Data provided section start
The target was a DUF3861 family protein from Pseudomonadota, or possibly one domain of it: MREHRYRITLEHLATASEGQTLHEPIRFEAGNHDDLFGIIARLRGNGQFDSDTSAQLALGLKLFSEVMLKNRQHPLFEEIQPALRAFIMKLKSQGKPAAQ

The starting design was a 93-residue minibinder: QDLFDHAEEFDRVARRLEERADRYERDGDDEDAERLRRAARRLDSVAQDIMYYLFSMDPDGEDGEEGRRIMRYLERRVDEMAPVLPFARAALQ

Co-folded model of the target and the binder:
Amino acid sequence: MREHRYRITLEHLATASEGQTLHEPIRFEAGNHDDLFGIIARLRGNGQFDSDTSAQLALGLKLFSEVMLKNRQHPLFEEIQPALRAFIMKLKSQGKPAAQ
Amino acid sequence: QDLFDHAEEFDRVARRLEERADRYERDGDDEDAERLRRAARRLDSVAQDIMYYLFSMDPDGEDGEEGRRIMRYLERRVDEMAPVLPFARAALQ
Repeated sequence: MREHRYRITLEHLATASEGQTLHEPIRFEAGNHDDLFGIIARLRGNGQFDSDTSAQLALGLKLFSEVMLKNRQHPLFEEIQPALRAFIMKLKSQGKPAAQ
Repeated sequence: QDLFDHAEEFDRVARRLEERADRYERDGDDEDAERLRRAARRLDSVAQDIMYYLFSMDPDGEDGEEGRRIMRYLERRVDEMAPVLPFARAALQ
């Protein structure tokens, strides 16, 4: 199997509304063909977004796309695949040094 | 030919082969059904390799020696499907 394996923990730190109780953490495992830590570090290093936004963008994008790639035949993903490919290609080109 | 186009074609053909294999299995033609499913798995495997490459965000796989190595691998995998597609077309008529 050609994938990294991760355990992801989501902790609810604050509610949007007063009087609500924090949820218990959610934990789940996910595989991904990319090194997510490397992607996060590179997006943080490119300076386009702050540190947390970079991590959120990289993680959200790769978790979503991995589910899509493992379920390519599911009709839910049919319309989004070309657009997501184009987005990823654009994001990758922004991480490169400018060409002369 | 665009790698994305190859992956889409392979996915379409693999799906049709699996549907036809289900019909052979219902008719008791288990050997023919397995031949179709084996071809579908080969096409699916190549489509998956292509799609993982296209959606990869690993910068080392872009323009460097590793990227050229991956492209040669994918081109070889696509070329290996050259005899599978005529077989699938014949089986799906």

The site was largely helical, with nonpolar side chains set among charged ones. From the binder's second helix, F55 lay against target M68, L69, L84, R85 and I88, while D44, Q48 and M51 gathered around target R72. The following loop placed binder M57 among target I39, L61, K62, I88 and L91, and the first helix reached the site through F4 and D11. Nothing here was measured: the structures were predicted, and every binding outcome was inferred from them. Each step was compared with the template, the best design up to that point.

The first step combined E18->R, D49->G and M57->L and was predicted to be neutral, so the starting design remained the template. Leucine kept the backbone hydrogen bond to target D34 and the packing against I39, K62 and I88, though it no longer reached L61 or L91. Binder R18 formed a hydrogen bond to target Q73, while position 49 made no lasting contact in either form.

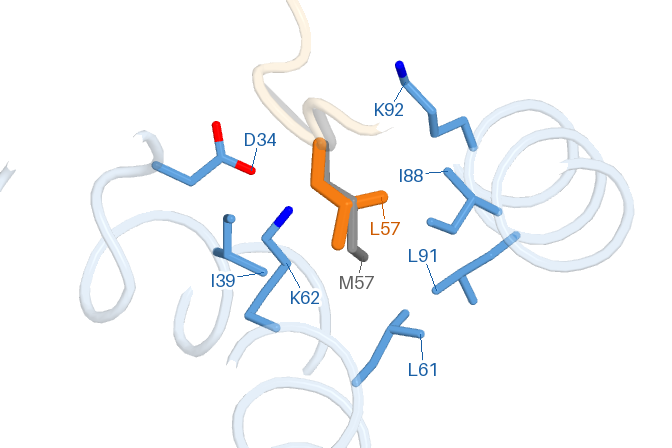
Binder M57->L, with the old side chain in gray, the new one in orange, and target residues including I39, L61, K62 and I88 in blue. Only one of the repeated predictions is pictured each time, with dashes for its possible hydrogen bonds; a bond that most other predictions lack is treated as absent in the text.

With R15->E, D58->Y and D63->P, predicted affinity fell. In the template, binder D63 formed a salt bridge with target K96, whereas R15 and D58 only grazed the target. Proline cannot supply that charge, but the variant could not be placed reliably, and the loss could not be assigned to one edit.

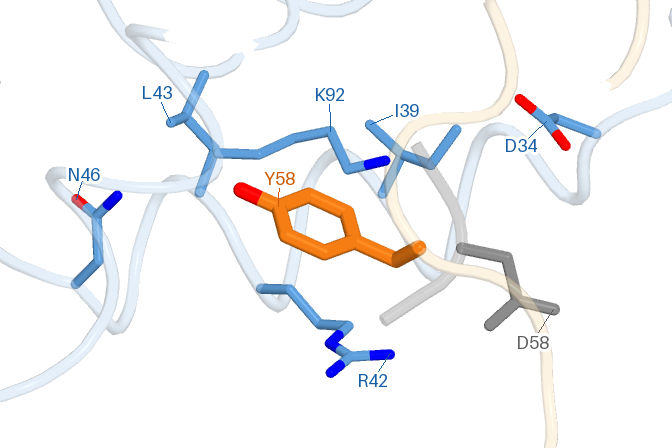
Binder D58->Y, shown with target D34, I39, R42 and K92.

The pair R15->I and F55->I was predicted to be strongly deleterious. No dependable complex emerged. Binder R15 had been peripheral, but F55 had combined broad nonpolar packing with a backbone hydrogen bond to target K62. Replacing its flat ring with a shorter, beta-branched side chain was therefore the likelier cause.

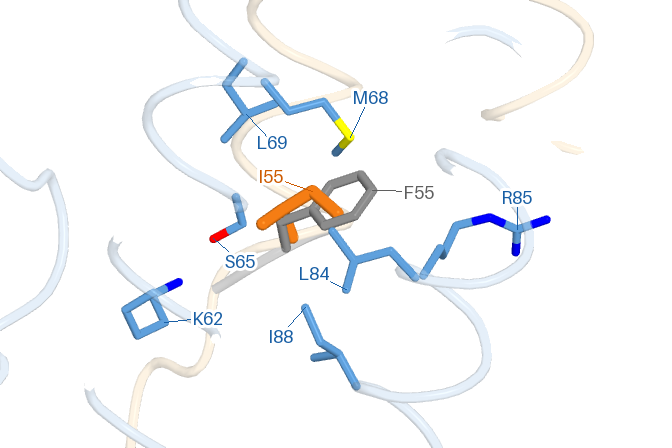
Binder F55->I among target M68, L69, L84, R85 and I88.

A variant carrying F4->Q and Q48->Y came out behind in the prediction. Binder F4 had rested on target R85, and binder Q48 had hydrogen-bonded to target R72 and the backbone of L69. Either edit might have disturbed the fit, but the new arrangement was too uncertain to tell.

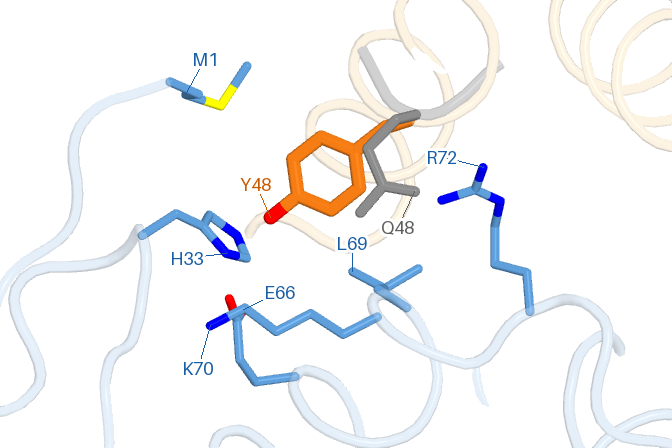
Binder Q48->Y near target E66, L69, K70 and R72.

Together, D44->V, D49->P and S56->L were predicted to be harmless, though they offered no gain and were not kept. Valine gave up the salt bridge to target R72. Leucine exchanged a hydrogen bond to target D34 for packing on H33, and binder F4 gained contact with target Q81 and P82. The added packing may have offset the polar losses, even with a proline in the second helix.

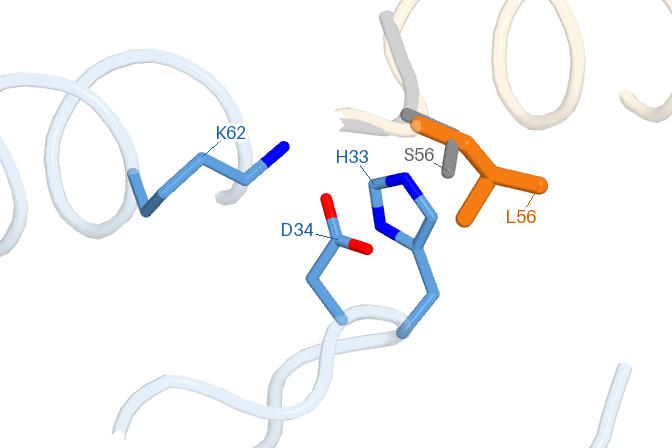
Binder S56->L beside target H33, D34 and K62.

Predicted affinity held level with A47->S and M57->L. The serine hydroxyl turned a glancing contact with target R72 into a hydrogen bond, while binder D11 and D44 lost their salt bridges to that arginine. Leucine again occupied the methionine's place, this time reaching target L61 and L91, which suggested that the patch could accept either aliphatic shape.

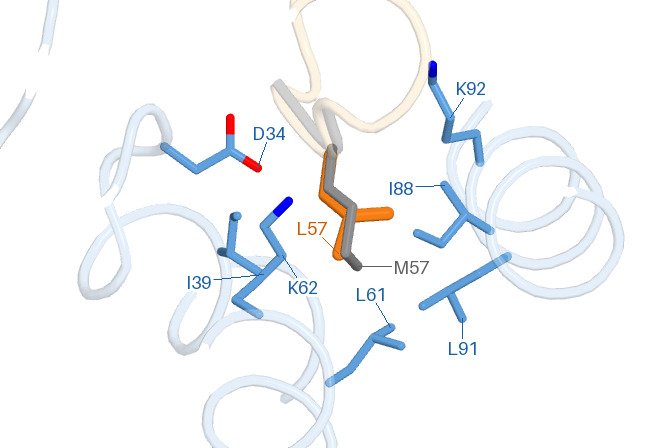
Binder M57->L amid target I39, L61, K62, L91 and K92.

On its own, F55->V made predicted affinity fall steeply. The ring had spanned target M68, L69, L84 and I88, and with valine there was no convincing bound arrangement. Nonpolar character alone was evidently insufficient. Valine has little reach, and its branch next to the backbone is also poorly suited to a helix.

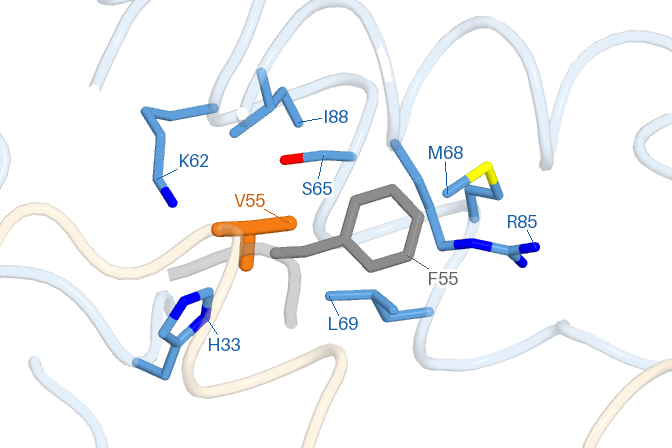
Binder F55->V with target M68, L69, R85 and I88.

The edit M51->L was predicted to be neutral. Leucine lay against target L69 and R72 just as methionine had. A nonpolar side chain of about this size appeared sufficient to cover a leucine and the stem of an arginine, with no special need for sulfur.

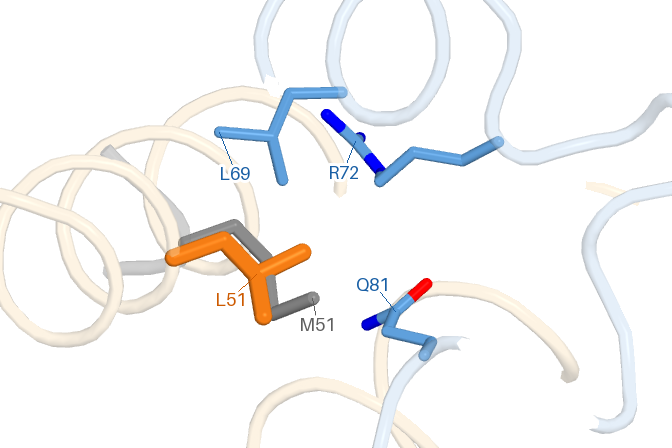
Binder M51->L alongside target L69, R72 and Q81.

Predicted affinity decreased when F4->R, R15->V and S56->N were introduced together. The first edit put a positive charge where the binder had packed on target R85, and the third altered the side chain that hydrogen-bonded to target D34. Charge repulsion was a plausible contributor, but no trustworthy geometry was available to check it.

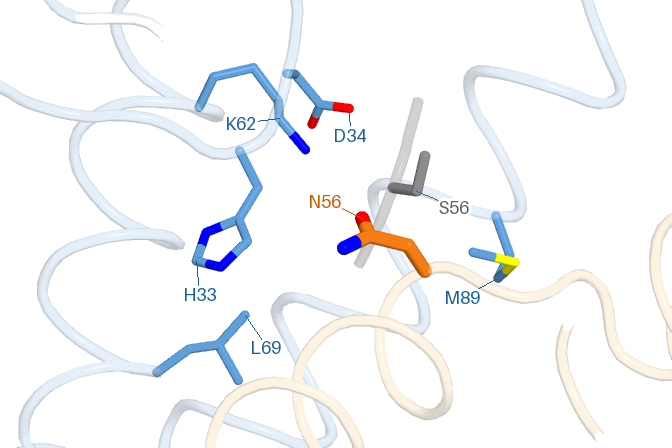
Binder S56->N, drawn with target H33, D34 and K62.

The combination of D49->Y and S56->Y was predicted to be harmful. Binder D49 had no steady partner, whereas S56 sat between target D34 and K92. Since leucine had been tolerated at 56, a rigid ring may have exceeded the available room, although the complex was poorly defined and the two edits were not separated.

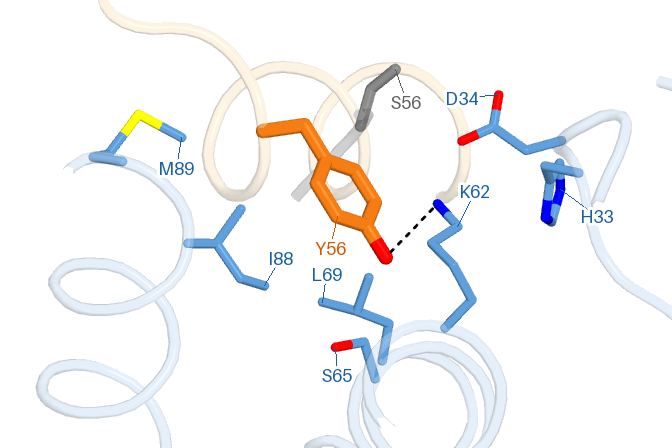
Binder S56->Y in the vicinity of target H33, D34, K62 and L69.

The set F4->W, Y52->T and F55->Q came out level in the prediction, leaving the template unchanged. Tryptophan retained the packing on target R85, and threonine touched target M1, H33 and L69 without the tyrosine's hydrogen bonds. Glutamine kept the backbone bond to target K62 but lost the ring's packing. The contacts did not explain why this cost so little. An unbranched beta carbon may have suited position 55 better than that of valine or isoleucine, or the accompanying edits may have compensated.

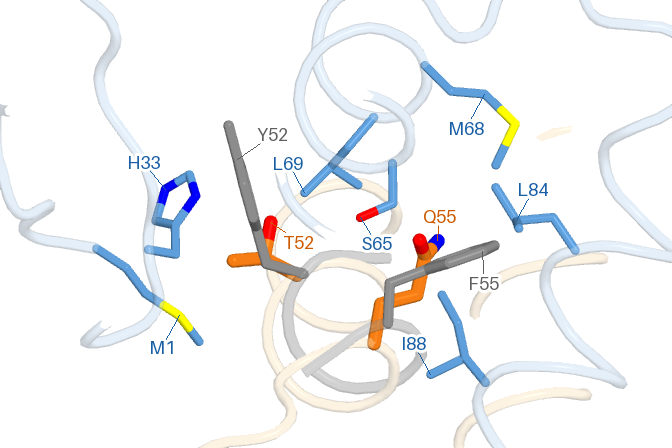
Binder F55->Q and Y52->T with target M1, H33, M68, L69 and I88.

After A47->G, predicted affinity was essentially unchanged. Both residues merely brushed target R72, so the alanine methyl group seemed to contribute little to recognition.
Data provided section end
• _Task to complete_
I'd like every line with the string "QDLFDHAEEFDRVARRLEERADRYERDGDDEDAERLRRAARRLDSVAQDIMYYLFSMDPDGEDGEEGRRIMRYLERRVDEMAPVLPFARAALQ" copied from the listing.

• _Task solution_
The starting design was a 93-residue minibinder: QDLFDHAEEFDRVARRLEERADRYERDGDDEDAERLRRAARRLDSVAQDIMYYLFSMDPDGEDGEEGRRIMRYLERRVDEMAPVLPFARAALQ
Amino acid sequence: QDLFDHAEEFDRVARRLEERADRYERDGDDEDAERLRRAARRLDSVAQDIMYYLFSMDPDGEDGEEGRRIMRYLERRVDEMAPVLPFARAALQ
Repeated sequence: QDLFDHAEEFDRVARRLEERADRYERDGDDEDAERLRRAARRLDSVAQDIMYYLFSMDPDGEDGEEGRRIMRYLERRVDEMAPVLPFARAALQ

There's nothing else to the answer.